Valthaty was trained in the Dilip Vengsarkar academy in Mumbai. He was then recommended by Vengsarkar to the Andhra Cricket Association (ACA) president Mr. Chamundeswarnath.

==Career==

===Early domestic career===
Valthaty had a nondescript career until pre 2002, after making his way up the age groups of Mumbai Cricket during the late 1990s. He made India's Under-19 squad for the 2002 World Cup in New Zealand with the likes of Irfan Pathan and Parthiv Patel. It was here where an injury to his eye in the game against Bangladesh halted his development. He wouldn't break through into senior level cricket for almost seven years, and got just one opportunity for Mumbai, playing a single day for them in 2006. He wouldn't sign for a major team until 2009, when Rajasthan Royals signed him, and he played some matches for the side. His performances earned him a place in Mumbai's Twenty20 side, and he played some great matches for them, which led to him signing for Kings XI Punjab in 2011.

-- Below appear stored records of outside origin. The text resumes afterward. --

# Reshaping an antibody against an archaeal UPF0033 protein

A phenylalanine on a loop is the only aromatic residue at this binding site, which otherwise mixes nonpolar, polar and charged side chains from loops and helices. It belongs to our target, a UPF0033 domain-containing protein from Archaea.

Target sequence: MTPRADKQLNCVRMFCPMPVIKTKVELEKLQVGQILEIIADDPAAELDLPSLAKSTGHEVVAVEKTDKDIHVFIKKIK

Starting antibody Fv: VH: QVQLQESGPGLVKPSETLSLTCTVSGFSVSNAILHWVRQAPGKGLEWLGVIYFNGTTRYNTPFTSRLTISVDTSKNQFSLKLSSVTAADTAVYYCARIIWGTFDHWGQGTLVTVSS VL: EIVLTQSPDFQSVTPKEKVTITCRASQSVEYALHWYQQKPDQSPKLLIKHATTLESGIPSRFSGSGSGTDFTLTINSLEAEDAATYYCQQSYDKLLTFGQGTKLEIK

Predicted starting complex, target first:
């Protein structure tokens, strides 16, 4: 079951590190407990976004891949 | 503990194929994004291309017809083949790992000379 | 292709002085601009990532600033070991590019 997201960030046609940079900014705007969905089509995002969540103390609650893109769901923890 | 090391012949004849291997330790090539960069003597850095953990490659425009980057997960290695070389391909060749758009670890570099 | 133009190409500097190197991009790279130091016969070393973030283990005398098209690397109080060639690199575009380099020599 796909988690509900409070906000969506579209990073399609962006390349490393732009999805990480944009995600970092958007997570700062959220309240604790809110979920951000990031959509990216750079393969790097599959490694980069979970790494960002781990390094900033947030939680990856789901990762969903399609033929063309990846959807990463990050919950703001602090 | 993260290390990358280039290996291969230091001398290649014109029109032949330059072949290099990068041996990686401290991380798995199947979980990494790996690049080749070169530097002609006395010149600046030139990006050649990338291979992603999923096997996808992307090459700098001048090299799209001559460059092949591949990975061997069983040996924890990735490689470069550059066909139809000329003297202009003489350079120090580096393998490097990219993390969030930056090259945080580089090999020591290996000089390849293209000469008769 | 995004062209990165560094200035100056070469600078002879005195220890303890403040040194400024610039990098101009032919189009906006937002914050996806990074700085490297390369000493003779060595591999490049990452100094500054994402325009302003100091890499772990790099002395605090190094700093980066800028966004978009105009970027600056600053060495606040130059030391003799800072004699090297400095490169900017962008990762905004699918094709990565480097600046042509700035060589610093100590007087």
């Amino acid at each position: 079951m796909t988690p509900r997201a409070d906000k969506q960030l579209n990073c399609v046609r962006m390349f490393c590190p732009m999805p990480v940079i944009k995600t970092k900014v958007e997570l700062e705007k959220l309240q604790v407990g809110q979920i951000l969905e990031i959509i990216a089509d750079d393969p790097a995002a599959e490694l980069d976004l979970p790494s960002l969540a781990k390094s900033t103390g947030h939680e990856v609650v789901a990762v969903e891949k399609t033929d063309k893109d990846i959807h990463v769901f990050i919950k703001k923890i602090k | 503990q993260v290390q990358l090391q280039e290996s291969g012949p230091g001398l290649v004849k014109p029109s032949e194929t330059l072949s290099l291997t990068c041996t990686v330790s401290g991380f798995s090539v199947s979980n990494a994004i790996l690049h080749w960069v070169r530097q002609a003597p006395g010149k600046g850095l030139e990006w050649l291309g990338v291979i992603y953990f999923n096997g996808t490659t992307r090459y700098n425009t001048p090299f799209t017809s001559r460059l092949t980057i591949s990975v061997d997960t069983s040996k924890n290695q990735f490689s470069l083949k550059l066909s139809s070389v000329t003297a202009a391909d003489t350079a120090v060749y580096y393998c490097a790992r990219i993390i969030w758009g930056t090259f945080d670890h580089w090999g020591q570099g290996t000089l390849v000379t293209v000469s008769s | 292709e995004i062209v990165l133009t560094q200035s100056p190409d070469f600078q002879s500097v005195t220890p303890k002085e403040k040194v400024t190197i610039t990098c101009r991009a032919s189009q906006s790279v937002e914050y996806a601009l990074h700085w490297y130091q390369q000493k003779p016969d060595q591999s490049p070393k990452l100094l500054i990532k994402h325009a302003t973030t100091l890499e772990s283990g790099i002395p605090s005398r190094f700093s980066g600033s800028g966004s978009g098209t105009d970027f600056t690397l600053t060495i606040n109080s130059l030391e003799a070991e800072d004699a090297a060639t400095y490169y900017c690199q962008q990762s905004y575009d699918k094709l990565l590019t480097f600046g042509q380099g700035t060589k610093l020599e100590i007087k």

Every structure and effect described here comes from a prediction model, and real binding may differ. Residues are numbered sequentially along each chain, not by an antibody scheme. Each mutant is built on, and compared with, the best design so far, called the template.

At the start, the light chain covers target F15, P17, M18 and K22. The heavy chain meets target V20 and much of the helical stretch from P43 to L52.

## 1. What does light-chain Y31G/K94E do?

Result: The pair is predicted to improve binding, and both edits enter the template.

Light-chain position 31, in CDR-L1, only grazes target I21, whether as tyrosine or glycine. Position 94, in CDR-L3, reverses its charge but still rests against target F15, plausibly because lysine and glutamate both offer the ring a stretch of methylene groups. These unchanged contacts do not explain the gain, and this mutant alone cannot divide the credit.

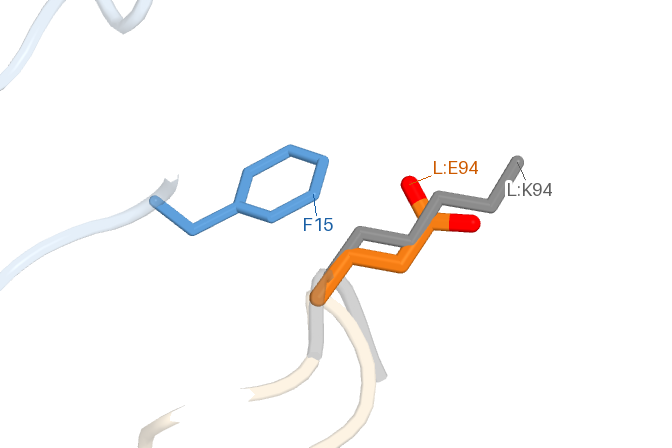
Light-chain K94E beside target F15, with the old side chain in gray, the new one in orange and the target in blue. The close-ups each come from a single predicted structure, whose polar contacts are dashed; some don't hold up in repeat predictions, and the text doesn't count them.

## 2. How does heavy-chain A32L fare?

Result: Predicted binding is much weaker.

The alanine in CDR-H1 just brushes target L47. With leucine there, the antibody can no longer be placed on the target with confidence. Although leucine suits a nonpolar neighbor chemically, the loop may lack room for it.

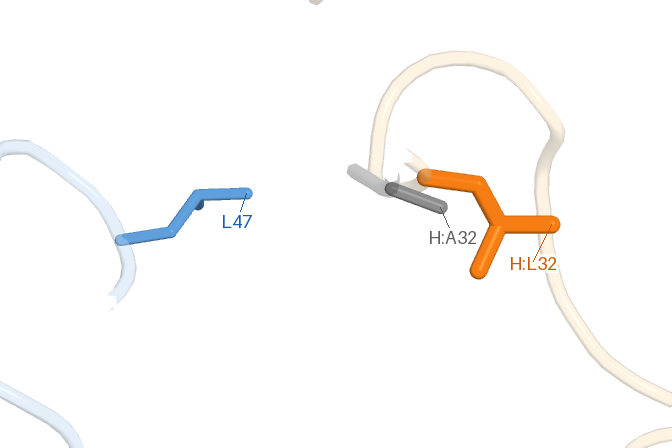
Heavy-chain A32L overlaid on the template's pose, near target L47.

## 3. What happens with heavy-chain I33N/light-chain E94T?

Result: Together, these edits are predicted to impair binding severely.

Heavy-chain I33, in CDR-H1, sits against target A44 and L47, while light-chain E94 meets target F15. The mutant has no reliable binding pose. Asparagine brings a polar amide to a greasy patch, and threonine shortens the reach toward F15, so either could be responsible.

===Indian Premier League===
Paul Valthaty was selected by Kings XI Punjab as a backup player for the more expensive international buys at a player auction in January 2011. He was the opening batsman for Kings XI Punjab, and would have an outstanding game in the 2011 Indian Premier League against reigning champions Chennai Super Kings. Valthaty helped the Kings XI Punjab chase down a 189-run target with six wickets and five balls to spare at Mohali. He scored 120 runs, being the first hundred of IPL 2011 season and 13th overall in the 21st century. It remains the 11th highest IPL score ever, after Chris Gayle's 175* & 128, Brendon McCullum's 158*, AB de Villiers's 133*,129*,Quinton de Kock's 140*, K. L. Rahul's 132*, Murali Vijay's 127, Rishabh Pant's 128* and Virender Sehwag's 122. It is also the highest individual score by a batsman in IPL history at the Inderjit Singh Bindra Stadium. In his next game he scored 75 from 47 deliveries, hitting 5 sixes and 8 fours after achieving the best bowling figures for any Kings XI Punjab bowler with 4 for 29. His great performance resulted in success for the Kings XI, and they won the match. He played in the next match, and scored 46 from only 31 deliveries with three classic sixes. With his initial blitzkrieg, the team crossed the fifty in just three overs, a record in IPL history which would later be broken by the Royal Challengers Bangalore in their second match against the Kochi Tuskers Kerala in the same season. He was retained by Kings Xi Punjab for the following two seasons, however, he didn't perform as well, and slowly faded away from the scene.

=== Coaching career ===
Now he is running a cricket academy named as Home Ground Cricket Academy in Thakur Village, Kandivali East, Mumbai. Valthaty was appointed as coach of the Seattle Thunderbolts in August 2024.

== Career with Air India ==
Following his departure from IPL stardom, he began to play for his then-employers Air India. He was given the job on a sports quota, and was only required to practice and play games after agreeing the terms with his employers.

=== Mumbai T20 League ===
In March 2018, Mumbai South Central acquired Paul Valthaty for ₹50,000, in the six-franchise Mumbai T20 League. He was placed under the Developmental Players bracket and therefore was only entitled to receive the minimum salary.